### [Given information]
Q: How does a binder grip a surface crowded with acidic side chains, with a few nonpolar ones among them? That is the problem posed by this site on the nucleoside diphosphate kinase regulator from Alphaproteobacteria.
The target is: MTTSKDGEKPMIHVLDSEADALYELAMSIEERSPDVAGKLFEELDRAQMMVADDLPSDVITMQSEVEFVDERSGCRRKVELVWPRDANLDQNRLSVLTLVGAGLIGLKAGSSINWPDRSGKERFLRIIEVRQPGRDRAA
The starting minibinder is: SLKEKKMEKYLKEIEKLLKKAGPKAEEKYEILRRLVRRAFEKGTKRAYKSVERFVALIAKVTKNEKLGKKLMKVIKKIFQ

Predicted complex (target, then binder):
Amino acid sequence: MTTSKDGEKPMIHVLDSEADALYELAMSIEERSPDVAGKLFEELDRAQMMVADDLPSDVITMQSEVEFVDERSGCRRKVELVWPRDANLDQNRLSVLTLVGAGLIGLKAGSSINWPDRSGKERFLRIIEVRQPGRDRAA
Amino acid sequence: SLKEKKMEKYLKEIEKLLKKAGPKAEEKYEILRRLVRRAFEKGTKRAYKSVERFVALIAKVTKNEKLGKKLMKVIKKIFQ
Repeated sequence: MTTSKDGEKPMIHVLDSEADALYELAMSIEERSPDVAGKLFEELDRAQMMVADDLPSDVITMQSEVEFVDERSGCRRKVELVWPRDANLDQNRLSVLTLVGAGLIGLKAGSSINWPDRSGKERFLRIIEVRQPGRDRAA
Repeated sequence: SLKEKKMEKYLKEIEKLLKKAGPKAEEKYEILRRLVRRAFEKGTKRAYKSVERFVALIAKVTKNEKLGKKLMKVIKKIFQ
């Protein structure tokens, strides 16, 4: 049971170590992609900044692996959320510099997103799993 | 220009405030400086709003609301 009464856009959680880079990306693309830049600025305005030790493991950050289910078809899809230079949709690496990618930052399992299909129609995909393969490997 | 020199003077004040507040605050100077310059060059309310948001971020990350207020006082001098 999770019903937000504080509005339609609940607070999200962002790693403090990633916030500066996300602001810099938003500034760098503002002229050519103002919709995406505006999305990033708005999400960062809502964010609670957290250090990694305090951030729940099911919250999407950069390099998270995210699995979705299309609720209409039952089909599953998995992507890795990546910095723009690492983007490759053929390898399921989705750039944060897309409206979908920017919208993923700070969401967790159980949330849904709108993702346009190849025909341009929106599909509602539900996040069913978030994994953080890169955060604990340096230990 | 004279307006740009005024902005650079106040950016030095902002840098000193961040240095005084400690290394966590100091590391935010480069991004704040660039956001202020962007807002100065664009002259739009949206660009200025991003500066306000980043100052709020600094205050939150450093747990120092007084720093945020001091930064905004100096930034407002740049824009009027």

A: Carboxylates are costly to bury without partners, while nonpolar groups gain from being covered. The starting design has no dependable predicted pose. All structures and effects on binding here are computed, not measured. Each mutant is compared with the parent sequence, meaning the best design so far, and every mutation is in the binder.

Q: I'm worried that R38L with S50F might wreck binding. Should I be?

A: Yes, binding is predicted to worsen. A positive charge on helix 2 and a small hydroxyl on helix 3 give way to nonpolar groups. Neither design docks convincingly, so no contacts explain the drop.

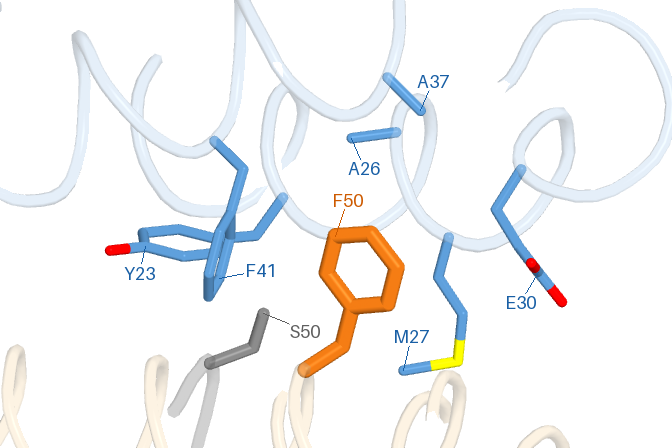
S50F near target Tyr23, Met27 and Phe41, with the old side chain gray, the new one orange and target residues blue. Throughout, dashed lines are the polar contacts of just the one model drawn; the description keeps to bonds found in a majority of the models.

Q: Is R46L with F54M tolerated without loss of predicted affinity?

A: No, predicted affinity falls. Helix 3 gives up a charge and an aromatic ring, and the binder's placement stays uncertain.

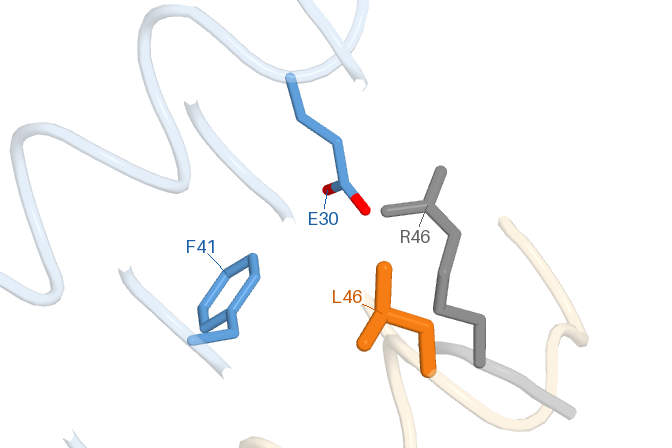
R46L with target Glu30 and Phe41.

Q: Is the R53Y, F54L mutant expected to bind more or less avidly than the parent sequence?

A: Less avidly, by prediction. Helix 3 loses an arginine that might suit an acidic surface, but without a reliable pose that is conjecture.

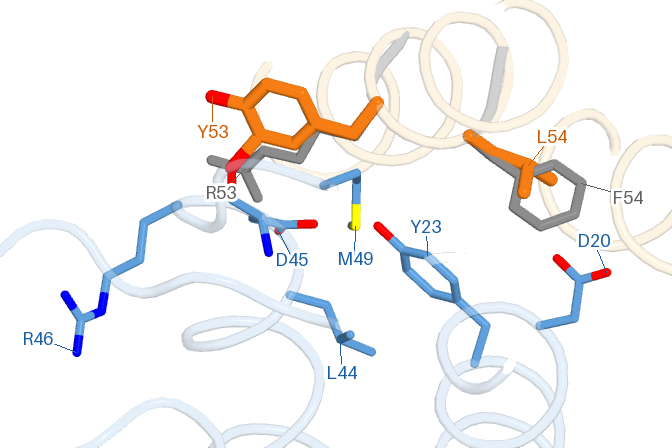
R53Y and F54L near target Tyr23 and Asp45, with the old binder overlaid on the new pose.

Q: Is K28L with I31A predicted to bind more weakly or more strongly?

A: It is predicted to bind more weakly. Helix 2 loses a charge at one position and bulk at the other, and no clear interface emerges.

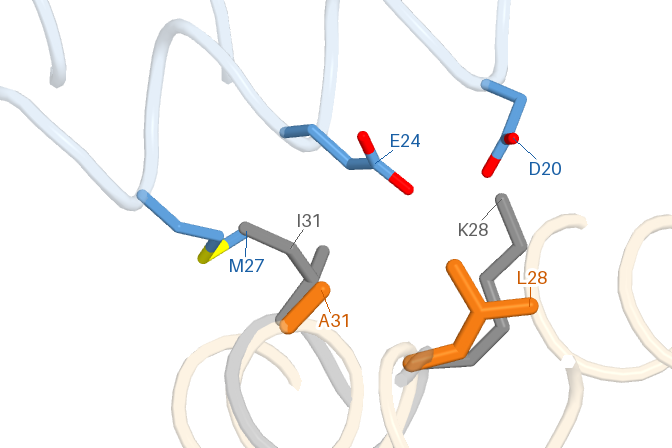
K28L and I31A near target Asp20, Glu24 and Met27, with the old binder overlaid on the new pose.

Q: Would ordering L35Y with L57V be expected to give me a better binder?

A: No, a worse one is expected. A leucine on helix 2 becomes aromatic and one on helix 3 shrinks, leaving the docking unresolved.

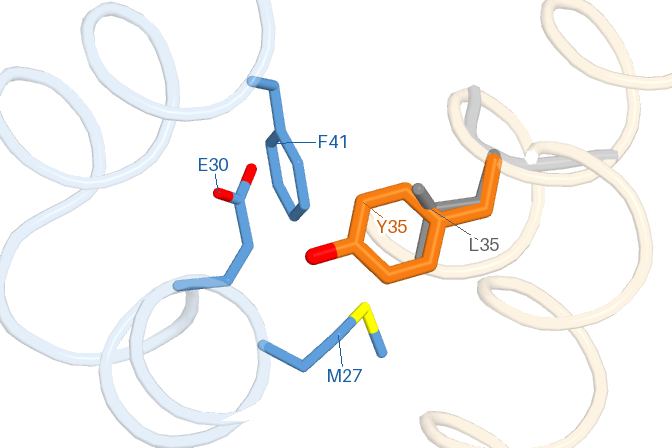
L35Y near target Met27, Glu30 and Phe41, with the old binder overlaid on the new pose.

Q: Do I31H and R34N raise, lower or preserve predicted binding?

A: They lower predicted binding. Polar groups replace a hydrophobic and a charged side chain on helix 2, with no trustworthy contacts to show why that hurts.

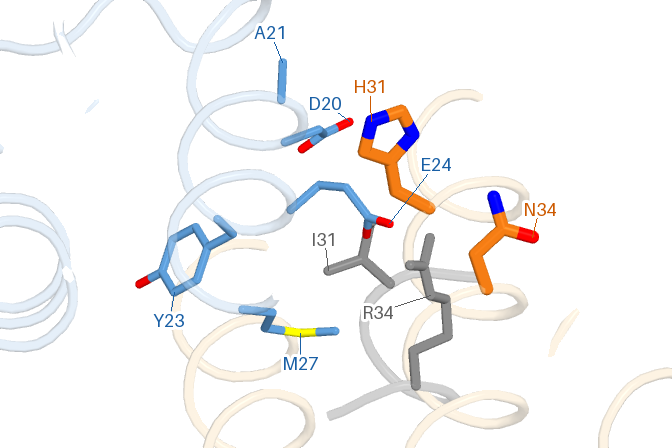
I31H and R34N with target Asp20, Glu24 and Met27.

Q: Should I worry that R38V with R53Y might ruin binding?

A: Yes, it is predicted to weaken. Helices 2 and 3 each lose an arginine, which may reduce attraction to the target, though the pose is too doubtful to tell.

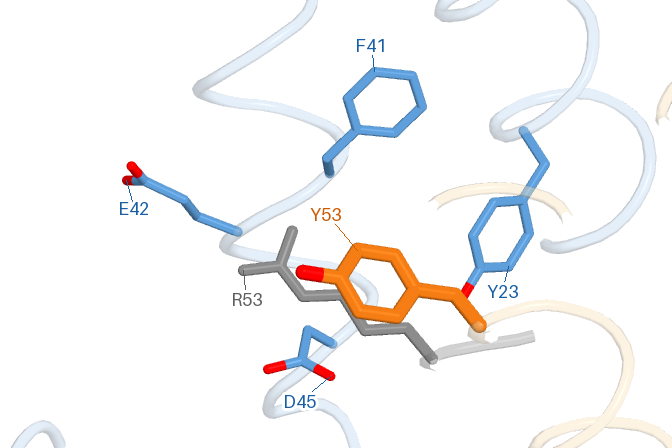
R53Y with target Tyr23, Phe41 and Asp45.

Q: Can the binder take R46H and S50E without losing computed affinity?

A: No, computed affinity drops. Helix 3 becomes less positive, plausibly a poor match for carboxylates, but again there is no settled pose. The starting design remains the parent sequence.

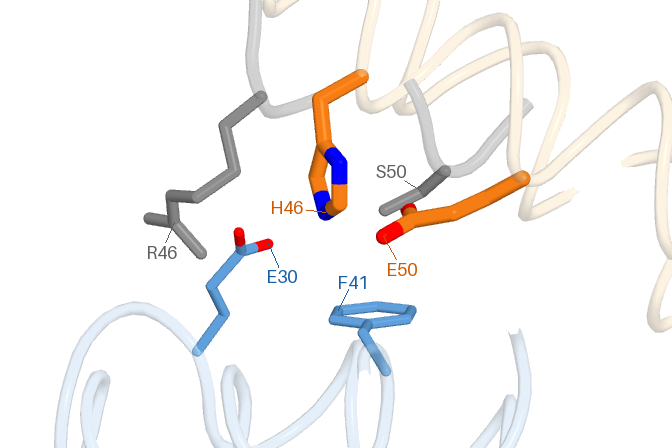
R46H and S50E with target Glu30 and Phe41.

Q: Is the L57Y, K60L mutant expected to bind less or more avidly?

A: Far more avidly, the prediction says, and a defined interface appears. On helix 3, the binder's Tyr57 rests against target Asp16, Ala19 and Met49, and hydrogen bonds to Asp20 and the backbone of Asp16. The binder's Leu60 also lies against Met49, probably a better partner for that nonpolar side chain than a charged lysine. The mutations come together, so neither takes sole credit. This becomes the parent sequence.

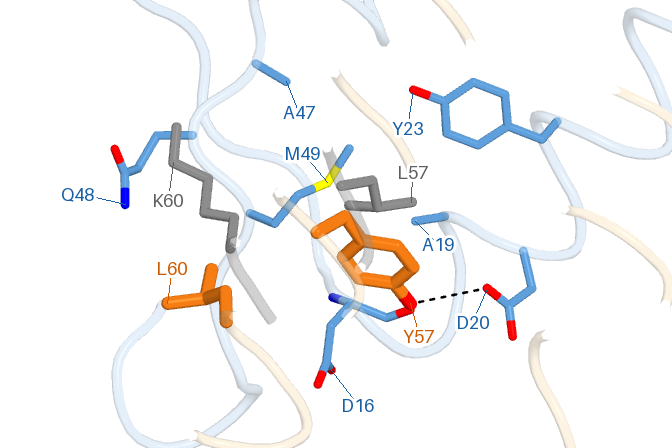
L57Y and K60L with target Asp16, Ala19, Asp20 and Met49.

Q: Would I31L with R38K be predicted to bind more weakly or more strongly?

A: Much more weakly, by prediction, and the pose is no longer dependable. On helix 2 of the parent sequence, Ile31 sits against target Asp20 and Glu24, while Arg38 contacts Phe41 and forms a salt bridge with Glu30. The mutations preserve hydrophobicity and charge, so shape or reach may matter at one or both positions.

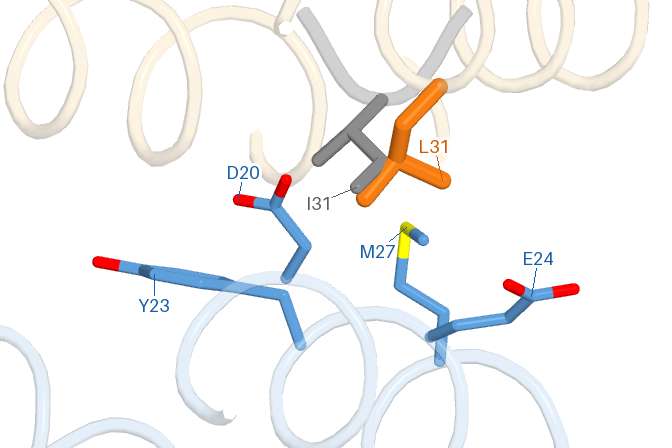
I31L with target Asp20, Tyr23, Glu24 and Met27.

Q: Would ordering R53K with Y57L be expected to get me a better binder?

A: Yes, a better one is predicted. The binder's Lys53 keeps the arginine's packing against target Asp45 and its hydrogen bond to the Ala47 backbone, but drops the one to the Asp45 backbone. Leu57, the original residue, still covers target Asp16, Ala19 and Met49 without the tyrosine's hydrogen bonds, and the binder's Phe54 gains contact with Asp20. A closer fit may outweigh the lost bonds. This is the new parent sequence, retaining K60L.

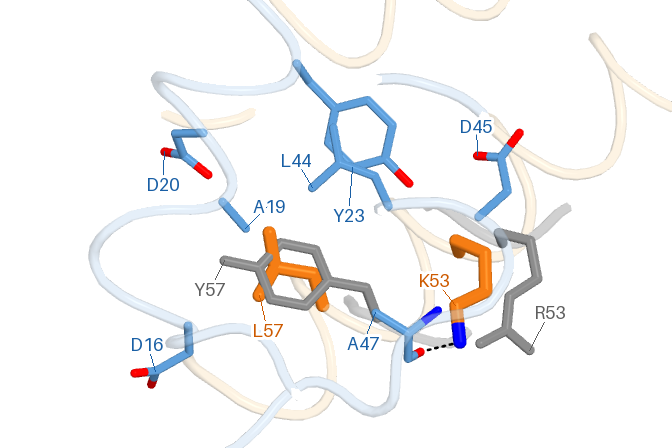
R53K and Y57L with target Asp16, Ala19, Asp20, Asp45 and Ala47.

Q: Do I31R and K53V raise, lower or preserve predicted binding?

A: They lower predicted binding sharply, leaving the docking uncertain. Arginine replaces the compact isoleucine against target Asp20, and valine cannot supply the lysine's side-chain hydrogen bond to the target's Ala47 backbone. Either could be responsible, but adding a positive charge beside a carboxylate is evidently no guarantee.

### [Aim of the exercise]
Those lines of the records above that run from the one containing "L35Y near target" through the one containing "Q: Can the binder" should be returned exactly, with no pictures among them.

### [Output for this task]
L35Y near target Met27, Glu30 and Phe41, with the old binder overlaid on the new pose.

Q: Do I31H and R34N raise, lower or preserve predicted binding?

A: They lower predicted binding. Polar groups replace a hydrophobic and a charged side chain on helix 2, with no trustworthy contacts to show why that hurts.

I31H and R34N with target Asp20, Glu24 and Met27.

Q: Should I worry that R38V with R53Y might ruin binding?

A: Yes, it is predicted to weaken. Helices 2 and 3 each lose an arginine, which may reduce attraction to the target, though the pose is too doubtful to tell.

R53Y with target Tyr23, Phe41 and Asp45.

Q: Can the binder take R46H and S50E without losing computed affinity?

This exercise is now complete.